PNB FD Scheme : Every person in India wants to invest their hard-earned money in a place where it remains safe and earns good returns. That’s why most people prefer bank Fixed Deposit (FD) schemes. If you are also among those people, then through this article, we’ll tell you how much return you can get from Punjab National Bank (PNB) if you invest ₹2,00,000 in their FD scheme — and how it can grow to ₹2,76,000 after a few years. Read the full article for complete details.
PNB FD Scheme: A Powerful Fixed Deposit Option
Punjab National Bank (PNB) is a government-owned bank in India that offers several schemes and financial products to its customers. For those who have accounts with PNB, there’s a great opportunity to earn a handsome return through its FD schemes.
PNB offers Fixed Deposit plans with different tenures and interest rates. Currently, the bank has a special FD scheme that provides attractive returns to customers after a fixed tenure.
In recent times, the Indian stock market has been witnessing major fluctuations, making it risky for small investors. If you are looking for a safe investment option, a Fixed Deposit (FD) can be a reliable choice. FD is a traditional investment instrument that has been trusted by people for decades. Although the interest rates have gradually declined over the years, FD schemes still offer stability and assured returns. Today, we’ll discuss the returns you can get from PNB’s FD scheme.

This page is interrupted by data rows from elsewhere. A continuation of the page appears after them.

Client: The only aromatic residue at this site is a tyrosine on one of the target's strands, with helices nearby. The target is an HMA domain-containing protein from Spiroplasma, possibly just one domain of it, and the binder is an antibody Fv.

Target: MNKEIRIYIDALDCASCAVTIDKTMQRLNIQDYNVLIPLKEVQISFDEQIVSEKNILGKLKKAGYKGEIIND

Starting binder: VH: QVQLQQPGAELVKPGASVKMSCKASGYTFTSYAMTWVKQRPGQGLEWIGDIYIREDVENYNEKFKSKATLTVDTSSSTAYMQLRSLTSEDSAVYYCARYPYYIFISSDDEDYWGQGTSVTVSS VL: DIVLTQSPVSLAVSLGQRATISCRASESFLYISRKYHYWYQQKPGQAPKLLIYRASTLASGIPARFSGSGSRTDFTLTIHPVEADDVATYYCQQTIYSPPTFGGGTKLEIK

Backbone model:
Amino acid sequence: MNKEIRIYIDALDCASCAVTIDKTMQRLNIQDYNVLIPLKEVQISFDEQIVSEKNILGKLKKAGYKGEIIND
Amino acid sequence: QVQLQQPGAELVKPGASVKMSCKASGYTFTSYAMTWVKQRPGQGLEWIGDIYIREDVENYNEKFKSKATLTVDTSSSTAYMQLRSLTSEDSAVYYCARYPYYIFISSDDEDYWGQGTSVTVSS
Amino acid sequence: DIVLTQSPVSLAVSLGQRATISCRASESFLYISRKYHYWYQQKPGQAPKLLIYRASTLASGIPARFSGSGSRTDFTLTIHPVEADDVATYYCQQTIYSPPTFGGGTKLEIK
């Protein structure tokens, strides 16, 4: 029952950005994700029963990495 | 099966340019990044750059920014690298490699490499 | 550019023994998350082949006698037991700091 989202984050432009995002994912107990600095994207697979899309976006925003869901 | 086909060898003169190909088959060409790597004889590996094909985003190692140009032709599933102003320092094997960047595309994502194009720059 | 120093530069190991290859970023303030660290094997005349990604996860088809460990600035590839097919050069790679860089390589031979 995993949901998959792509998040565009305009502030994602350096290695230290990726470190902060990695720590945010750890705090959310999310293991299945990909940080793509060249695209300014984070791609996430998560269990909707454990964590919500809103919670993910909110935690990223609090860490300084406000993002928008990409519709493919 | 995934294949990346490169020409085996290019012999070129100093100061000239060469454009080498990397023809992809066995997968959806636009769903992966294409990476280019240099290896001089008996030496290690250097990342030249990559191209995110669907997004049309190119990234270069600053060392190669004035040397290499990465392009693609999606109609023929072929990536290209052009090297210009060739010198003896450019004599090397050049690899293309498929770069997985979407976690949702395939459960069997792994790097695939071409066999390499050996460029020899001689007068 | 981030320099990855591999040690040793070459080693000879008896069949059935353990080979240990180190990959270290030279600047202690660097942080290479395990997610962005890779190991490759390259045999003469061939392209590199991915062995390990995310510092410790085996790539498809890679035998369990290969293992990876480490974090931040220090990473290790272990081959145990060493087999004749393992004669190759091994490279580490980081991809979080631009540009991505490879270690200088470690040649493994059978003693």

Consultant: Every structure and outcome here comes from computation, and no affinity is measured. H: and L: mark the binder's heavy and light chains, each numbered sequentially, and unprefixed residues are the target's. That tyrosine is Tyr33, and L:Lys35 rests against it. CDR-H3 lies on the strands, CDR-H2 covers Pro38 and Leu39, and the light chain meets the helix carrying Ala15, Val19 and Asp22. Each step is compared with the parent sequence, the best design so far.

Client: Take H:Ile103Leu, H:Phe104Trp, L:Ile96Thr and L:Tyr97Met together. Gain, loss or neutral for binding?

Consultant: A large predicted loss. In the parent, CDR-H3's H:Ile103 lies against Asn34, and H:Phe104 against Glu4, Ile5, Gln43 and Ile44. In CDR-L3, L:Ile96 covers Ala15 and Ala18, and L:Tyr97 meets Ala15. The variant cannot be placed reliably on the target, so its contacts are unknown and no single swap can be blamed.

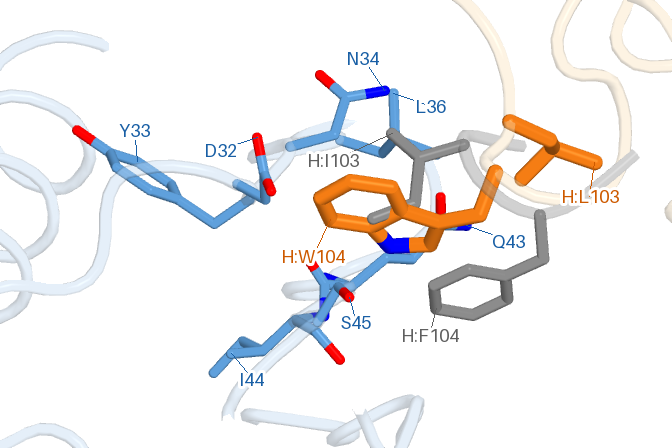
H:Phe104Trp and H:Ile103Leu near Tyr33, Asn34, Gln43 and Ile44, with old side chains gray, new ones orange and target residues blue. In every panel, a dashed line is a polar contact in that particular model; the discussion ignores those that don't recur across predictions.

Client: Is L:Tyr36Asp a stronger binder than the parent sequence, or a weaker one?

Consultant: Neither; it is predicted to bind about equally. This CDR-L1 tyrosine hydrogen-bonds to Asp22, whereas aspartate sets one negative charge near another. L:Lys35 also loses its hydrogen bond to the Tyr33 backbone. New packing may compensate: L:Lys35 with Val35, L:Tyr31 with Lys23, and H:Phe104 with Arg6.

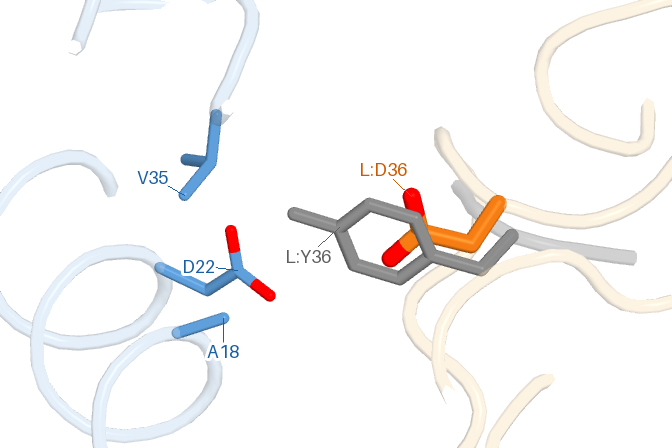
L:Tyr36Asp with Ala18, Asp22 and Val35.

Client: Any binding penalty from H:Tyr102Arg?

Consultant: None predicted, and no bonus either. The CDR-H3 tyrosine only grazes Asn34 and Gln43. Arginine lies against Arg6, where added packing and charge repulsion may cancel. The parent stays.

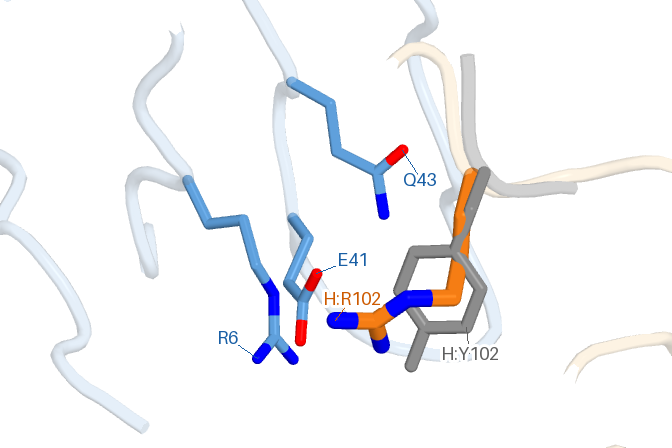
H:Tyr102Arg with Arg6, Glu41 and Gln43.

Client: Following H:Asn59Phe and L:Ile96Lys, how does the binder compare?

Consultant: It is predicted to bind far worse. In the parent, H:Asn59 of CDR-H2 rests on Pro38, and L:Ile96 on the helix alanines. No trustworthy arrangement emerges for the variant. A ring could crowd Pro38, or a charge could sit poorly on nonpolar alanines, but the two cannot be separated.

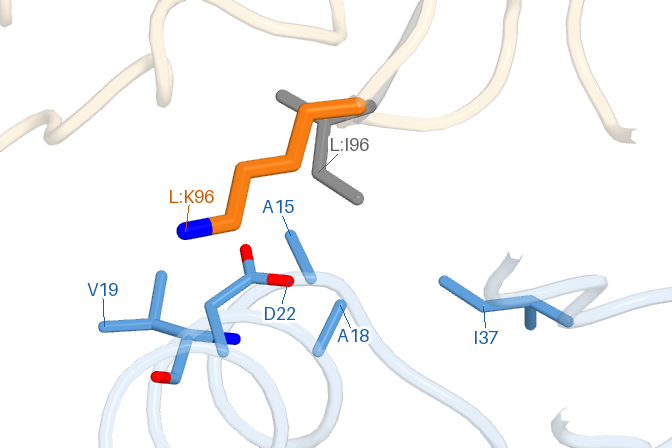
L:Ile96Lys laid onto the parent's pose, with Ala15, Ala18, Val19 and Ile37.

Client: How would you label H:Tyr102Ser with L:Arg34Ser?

PNB FD Scheme: Interest Rates and Tenure Details
PNB offers FDs ranging from 7 days to 10 years. The bank provides different interest rates for general citizens, senior citizens, and super senior citizens.
- Maximum Interest Rate: 6.60% for 390-day tenure (for general customers)
- Senior Citizens: 7.10%
- Super Senior Citizens: 7.40%
These rates may vary slightly depending on the deposit amount and term chosen.
How ₹2,00,000 Becomes ₹2,76,000 in PNB FD Scheme
For a 5-year PNB FD, the interest rates are as follows:
- General citizens: 6.50%
- Senior citizens: 7.00%
- Super senior citizens: 7.30%
If a general citizen invests ₹2,00,000, then at the end of 5 years, the maturity amount will be ₹2,76,084.
This means you will earn ₹76,084 as interest over the 5-year period.
This calculation shows that PNB’s FD scheme not only provides safety for your money but also ensures decent returns, especially compared to volatile investments like the stock market.
Keep Inflation in Mind Before Investing
Before investing in any FD scheme, it’s important to consider the inflation rate. If the return on your investment is lower than the average inflation rate, the real value of your money will decrease over time.
Therefore, your investment returns should ideally outpace inflation to maintain your purchasing power in the long term.
If you invest ₹2,00,000 in PNB’s 5-year FD scheme offering up to 7.40% interest, your maturity amount will be around ₹2,70,000–₹2,76,000, depending on your category (general, senior, or super senior citizen).
Conclusion
PNB’s Fixed Deposit scheme is a secure and reliable investment option for those who prefer steady and guaranteed returns over risky market-linked investments. With flexible tenures and attractive interest rates, the PNB FD Scheme is ideal for both short-term and long-term savers.
If you’re looking for a safe, government-backed investment that offers stable returns, then Punjab National Bank’s FD scheme can be a smart financial choice.